Arrivai a New York nel maggio del 2015 con la speranza di iniziare subito a studiare e trovare il lavoro dei miei sogni, ma come spesso accade, la realtà non è mai all’altezza della fantasia.

Ho la fortuna di avere un padre che si è preso cura di me negli States, dandomi un tetto sulla testa, cibo e tutte le comodità del caso, ma presto ho iniziato ad esigere da me stessa un certa indipendenza economica.

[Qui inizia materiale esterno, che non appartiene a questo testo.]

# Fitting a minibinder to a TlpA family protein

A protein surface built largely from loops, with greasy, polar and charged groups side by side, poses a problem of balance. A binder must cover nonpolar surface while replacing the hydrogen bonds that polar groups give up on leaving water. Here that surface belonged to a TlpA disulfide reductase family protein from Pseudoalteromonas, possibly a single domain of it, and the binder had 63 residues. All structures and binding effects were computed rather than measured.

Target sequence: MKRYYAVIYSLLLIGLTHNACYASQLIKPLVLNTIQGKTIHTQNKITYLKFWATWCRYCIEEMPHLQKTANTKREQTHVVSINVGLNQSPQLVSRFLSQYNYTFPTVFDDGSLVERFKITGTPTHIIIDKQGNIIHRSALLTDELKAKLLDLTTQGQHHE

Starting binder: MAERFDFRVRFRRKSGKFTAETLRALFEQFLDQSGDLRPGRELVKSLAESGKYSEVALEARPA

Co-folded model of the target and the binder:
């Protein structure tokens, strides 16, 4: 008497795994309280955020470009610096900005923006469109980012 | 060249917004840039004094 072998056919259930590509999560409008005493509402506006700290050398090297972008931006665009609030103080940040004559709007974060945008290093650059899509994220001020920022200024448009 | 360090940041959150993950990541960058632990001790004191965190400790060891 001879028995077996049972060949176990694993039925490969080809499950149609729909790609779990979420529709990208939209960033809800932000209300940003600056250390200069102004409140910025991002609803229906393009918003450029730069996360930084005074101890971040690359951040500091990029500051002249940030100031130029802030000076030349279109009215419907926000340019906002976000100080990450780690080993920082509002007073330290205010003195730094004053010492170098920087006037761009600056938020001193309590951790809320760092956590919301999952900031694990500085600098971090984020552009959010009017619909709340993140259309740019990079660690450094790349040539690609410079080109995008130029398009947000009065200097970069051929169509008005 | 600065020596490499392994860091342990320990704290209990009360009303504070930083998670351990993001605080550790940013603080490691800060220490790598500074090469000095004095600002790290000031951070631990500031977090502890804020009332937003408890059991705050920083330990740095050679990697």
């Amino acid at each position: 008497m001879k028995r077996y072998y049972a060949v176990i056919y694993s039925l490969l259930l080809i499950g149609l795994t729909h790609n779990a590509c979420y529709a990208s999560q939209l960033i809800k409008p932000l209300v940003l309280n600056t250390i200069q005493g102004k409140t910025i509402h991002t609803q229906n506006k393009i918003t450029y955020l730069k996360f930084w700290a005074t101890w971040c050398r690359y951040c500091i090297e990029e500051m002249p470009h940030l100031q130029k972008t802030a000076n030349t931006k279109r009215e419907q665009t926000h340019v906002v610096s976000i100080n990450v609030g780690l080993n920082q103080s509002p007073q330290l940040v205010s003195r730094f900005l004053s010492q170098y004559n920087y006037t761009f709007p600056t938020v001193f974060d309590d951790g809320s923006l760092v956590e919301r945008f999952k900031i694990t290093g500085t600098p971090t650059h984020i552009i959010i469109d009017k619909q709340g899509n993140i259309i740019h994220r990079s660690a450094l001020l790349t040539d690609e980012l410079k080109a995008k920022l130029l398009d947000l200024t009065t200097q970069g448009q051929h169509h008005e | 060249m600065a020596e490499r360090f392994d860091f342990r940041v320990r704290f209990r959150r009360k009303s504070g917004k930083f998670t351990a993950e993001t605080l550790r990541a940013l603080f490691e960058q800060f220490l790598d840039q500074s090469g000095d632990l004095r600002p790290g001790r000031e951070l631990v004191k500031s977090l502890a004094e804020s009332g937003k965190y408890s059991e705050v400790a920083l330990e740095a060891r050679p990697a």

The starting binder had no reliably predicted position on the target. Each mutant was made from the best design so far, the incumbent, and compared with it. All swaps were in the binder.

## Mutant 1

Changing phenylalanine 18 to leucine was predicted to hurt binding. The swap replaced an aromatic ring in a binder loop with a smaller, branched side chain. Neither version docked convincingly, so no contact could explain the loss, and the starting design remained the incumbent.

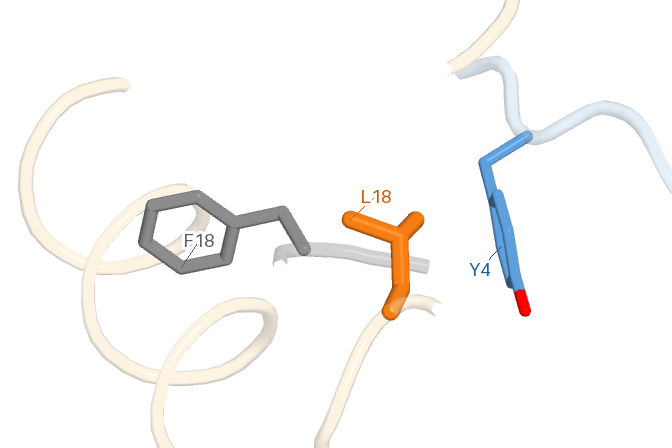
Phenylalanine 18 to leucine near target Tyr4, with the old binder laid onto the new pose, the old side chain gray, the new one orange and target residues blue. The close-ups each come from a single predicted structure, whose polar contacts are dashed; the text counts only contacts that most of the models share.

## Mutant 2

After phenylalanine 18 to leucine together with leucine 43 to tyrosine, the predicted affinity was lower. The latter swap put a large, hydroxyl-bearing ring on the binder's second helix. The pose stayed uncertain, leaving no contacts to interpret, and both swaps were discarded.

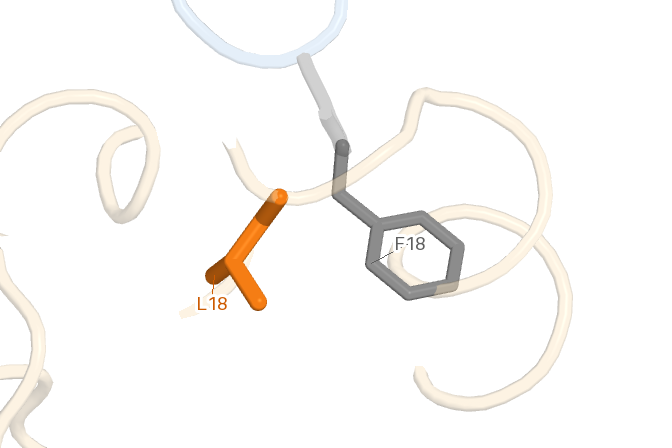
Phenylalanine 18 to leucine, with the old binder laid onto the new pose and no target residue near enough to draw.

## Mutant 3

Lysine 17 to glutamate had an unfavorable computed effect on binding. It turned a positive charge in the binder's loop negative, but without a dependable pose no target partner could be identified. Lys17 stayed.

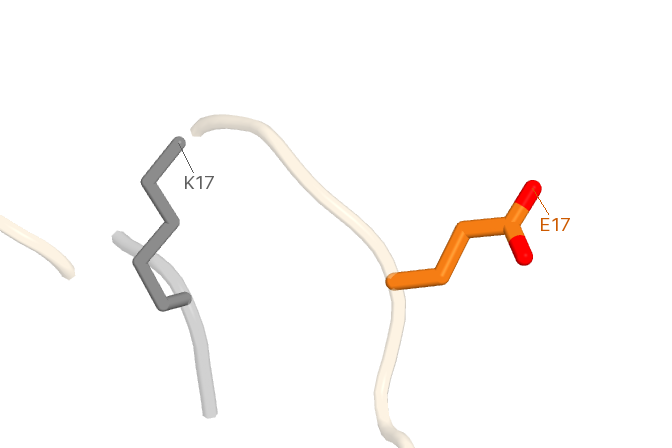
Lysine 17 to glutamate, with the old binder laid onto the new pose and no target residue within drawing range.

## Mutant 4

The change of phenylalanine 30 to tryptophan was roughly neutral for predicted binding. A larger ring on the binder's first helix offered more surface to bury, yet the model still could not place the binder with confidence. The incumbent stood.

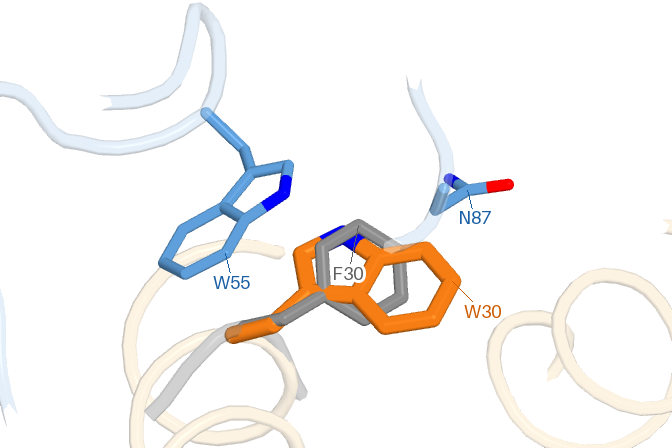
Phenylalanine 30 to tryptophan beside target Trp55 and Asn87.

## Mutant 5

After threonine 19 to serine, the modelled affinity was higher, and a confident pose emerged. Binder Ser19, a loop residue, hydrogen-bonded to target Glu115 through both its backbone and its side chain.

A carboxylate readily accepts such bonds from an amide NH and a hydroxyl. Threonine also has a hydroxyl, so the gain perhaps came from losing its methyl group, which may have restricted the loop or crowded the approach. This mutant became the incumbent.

Una volta mia zia mi disse “qui si paga anche l’aria che respiri” e bene sì, è così. Se nel mio paesino in Italia voglio andare a bere un caffè al bar io posso anche presentarmi li con solo un euro, qui a NY no. Se voglio mangiare con un amico fuori dovrò spendere minimo 30 dollari (per una cena dignitosa). Ovviamente tutto dipende dalla quantità, dalla qualità e dal posto ma comunque sia in genere si spende molto. In più qui negli USA la lavatrice è un lusso per pochi infatti le case costruite prima del 2008 di solito non permettono l’uso della lavatrice quindi ciò comporta un dispendio di denaro e tempo settimanale per lavare e asciugare i propri panni alla lavanderia.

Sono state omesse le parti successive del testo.